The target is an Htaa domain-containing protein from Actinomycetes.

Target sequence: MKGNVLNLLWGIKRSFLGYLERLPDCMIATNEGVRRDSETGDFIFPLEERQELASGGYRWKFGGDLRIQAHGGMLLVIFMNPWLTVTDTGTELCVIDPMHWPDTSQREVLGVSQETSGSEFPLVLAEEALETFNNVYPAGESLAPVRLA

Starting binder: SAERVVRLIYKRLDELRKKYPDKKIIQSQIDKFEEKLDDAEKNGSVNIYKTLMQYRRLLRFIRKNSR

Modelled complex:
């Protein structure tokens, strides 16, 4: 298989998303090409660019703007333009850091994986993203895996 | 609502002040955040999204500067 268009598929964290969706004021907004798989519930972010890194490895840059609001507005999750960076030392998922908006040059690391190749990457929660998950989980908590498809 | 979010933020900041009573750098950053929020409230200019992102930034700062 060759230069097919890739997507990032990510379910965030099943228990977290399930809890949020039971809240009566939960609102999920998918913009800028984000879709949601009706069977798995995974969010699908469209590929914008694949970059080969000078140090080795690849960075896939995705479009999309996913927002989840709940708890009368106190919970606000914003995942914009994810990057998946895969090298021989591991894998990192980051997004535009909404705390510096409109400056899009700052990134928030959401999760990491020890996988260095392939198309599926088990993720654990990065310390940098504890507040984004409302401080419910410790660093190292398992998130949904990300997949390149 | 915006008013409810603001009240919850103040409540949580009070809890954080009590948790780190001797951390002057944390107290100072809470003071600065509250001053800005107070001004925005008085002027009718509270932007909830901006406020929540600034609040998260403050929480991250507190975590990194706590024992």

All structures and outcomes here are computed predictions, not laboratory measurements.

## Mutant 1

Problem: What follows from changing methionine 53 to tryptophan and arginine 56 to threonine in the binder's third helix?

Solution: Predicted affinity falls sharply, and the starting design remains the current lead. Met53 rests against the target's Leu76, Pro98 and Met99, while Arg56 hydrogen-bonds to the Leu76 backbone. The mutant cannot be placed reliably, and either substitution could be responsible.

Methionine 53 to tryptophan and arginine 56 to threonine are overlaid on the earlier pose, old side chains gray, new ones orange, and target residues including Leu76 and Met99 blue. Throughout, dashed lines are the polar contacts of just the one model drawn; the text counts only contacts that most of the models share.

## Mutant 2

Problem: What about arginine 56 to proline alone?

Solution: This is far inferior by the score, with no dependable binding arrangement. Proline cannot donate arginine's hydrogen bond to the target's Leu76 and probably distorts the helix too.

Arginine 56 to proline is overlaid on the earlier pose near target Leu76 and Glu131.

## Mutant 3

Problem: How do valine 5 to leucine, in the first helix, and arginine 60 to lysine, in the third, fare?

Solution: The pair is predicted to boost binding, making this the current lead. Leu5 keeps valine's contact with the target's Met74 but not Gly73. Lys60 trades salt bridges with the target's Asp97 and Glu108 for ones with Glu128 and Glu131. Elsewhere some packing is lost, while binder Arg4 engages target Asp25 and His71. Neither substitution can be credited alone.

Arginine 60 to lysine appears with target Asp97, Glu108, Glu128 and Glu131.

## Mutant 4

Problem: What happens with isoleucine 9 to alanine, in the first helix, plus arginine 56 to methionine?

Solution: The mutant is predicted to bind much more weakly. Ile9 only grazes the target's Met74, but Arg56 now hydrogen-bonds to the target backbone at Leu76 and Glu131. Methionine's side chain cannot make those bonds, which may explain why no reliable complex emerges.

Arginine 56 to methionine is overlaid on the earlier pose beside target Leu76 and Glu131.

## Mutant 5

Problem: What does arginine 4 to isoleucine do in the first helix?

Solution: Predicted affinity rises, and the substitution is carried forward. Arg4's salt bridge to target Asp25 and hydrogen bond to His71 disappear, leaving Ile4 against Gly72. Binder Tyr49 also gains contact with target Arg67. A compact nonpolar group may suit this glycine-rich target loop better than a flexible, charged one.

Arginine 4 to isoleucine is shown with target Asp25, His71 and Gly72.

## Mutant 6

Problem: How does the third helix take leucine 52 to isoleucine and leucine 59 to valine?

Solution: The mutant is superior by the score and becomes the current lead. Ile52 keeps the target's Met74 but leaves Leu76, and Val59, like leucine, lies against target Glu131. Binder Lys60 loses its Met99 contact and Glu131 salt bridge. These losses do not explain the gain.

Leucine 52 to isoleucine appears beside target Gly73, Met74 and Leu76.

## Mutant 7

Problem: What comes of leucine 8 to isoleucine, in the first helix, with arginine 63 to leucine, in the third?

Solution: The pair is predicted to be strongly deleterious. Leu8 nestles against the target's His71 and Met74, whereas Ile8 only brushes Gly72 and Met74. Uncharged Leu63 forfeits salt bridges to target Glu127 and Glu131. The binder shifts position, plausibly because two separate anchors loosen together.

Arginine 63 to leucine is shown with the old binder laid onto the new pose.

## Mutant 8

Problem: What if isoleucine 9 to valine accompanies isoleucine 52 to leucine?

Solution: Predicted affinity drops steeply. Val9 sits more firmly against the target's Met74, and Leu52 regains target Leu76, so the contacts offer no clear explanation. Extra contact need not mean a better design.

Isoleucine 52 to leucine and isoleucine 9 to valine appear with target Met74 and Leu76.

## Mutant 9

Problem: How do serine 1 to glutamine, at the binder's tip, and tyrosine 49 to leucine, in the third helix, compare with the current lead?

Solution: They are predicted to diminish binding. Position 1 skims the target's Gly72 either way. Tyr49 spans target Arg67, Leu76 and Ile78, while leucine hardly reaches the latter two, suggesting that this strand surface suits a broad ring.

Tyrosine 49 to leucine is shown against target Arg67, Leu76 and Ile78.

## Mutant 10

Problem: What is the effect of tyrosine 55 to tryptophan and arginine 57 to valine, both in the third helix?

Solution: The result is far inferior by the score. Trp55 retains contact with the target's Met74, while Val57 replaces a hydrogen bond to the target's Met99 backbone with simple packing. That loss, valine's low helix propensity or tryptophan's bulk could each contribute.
+-------+
### TASK
Every record above needs to be returned in full, exactly.

### RESULT OF THIS TASK
The target is an Htaa domain-containing protein from Actinomycetes.

Target sequence: MKGNVLNLLWGIKRSFLGYLERLPDCMIATNEGVRRDSETGDFIFPLEERQELASGGYRWKFGGDLRIQAHGGMLLVIFMNPWLTVTDTGTELCVIDPMHWPDTSQREVLGVSQETSGSEFPLVLAEEALETFNNVYPAGESLAPVRLA

Starting binder: SAERVVRLIYKRLDELRKKYPDKKIIQSQIDKFEEKLDDAEKNGSVNIYKTLMQYRRLLRFIRKNSR

Modelled complex:
């Protein structure tokens, strides 16, 4: 298989998303090409660019703007333009850091994986993203895996 | 609502002040955040999204500067 268009598929964290969706004021907004798989519930972010890194490895840059609001507005999750960076030392998922908006040059690391190749990457929660998950989980908590498809 | 979010933020900041009573750098950053929020409230200019992102930034700062 060759230069097919890739997507990032990510379910965030099943228990977290399930809890949020039971809240009566939960609102999920998918913009800028984000879709949601009706069977798995995974969010699908469209590929914008694949970059080969000078140090080795690849960075896939995705479009999309996913927002989840709940708890009368106190919970606000914003995942914009994810990057998946895969090298021989591991894998990192980051997004535009909404705390510096409109400056899009700052990134928030959401999760990491020890996988260095392939198309599926088990993720654990990065310390940098504890507040984004409302401080419910410790660093190292398992998130949904990300997949390149 | 915006008013409810603001009240919850103040409540949580009070809890954080009590948790780190001797951390002057944390107290100072809470003071600065509250001053800005107070001004925005008085002027009718509270932007909830901006406020929540600034609040998260403050929480991250507190975590990194706590024992």

All structures and outcomes here are computed predictions, not laboratory measurements.

## Mutant 1

Problem: What follows from changing methionine 53 to tryptophan and arginine 56 to threonine in the binder's third helix?

Solution: Predicted affinity falls sharply, and the starting design remains the current lead. Met53 rests against the target's Leu76, Pro98 and Met99, while Arg56 hydrogen-bonds to the Leu76 backbone. The mutant cannot be placed reliably, and either substitution could be responsible.

Methionine 53 to tryptophan and arginine 56 to threonine are overlaid on the earlier pose, old side chains gray, new ones orange, and target residues including Leu76 and Met99 blue. Throughout, dashed lines are the polar contacts of just the one model drawn; the text counts only contacts that most of the models share.

## Mutant 2

Problem: What about arginine 56 to proline alone?

Solution: This is far inferior by the score, with no dependable binding arrangement. Proline cannot donate arginine's hydrogen bond to the target's Leu76 and probably distorts the helix too.

Arginine 56 to proline is overlaid on the earlier pose near target Leu76 and Glu131.

## Mutant 3

Problem: How do valine 5 to leucine, in the first helix, and arginine 60 to lysine, in the third, fare?

Solution: The pair is predicted to boost binding, making this the current lead. Leu5 keeps valine's contact with the target's Met74 but not Gly73. Lys60 trades salt bridges with the target's Asp97 and Glu108 for ones with Glu128 and Glu131. Elsewhere some packing is lost, while binder Arg4 engages target Asp25 and His71. Neither substitution can be credited alone.

Arginine 60 to lysine appears with target Asp97, Glu108, Glu128 and Glu131.

## Mutant 4

Problem: What happens with isoleucine 9 to alanine, in the first helix, plus arginine 56 to methionine?

Solution: The mutant is predicted to bind much more weakly. Ile9 only grazes the target's Met74, but Arg56 now hydrogen-bonds to the target backbone at Leu76 and Glu131. Methionine's side chain cannot make those bonds, which may explain why no reliable complex emerges.

Arginine 56 to methionine is overlaid on the earlier pose beside target Leu76 and Glu131.

## Mutant 5

Problem: What does arginine 4 to isoleucine do in the first helix?

Solution: Predicted affinity rises, and the substitution is carried forward. Arg4's salt bridge to target Asp25 and hydrogen bond to His71 disappear, leaving Ile4 against Gly72. Binder Tyr49 also gains contact with target Arg67. A compact nonpolar group may suit this glycine-rich target loop better than a flexible, charged one.

Arginine 4 to isoleucine is shown with target Asp25, His71 and Gly72.

## Mutant 6

Problem: How does the third helix take leucine 52 to isoleucine and leucine 59 to valine?

Solution: The mutant is superior by the score and becomes the current lead. Ile52 keeps the target's Met74 but leaves Leu76, and Val59, like leucine, lies against target Glu131. Binder Lys60 loses its Met99 contact and Glu131 salt bridge. These losses do not explain the gain.

Leucine 52 to isoleucine appears beside target Gly73, Met74 and Leu76.

## Mutant 7

Problem: What comes of leucine 8 to isoleucine, in the first helix, with arginine 63 to leucine, in the third?

Solution: The pair is predicted to be strongly deleterious. Leu8 nestles against the target's His71 and Met74, whereas Ile8 only brushes Gly72 and Met74. Uncharged Leu63 forfeits salt bridges to target Glu127 and Glu131. The binder shifts position, plausibly because two separate anchors loosen together.

Arginine 63 to leucine is shown with the old binder laid onto the new pose.

## Mutant 8

Problem: What if isoleucine 9 to valine accompanies isoleucine 52 to leucine?

Solution: Predicted affinity drops steeply. Val9 sits more firmly against the target's Met74, and Leu52 regains target Leu76, so the contacts offer no clear explanation. Extra contact need not mean a better design.

Isoleucine 52 to leucine and isoleucine 9 to valine appear with target Met74 and Leu76.

## Mutant 9

Problem: How do serine 1 to glutamine, at the binder's tip, and tyrosine 49 to leucine, in the third helix, compare with the current lead?

Solution: They are predicted to diminish binding. Position 1 skims the target's Gly72 either way. Tyr49 spans target Arg67, Leu76 and Ile78, while leucine hardly reaches the latter two, suggesting that this strand surface suits a broad ring.

Tyrosine 49 to leucine is shown against target Arg67, Leu76 and Ile78.

## Mutant 10

Problem: What is the effect of tyrosine 55 to tryptophan and arginine 57 to valine, both in the third helix?

Solution: The result is far inferior by the score. Trp55 retains contact with the target's Met74, while Val57 replaces a hydrogen bond to the target's Met99 backbone with simple packing. That loss, valine's low helix propensity or tryptophan's bulk could each contribute.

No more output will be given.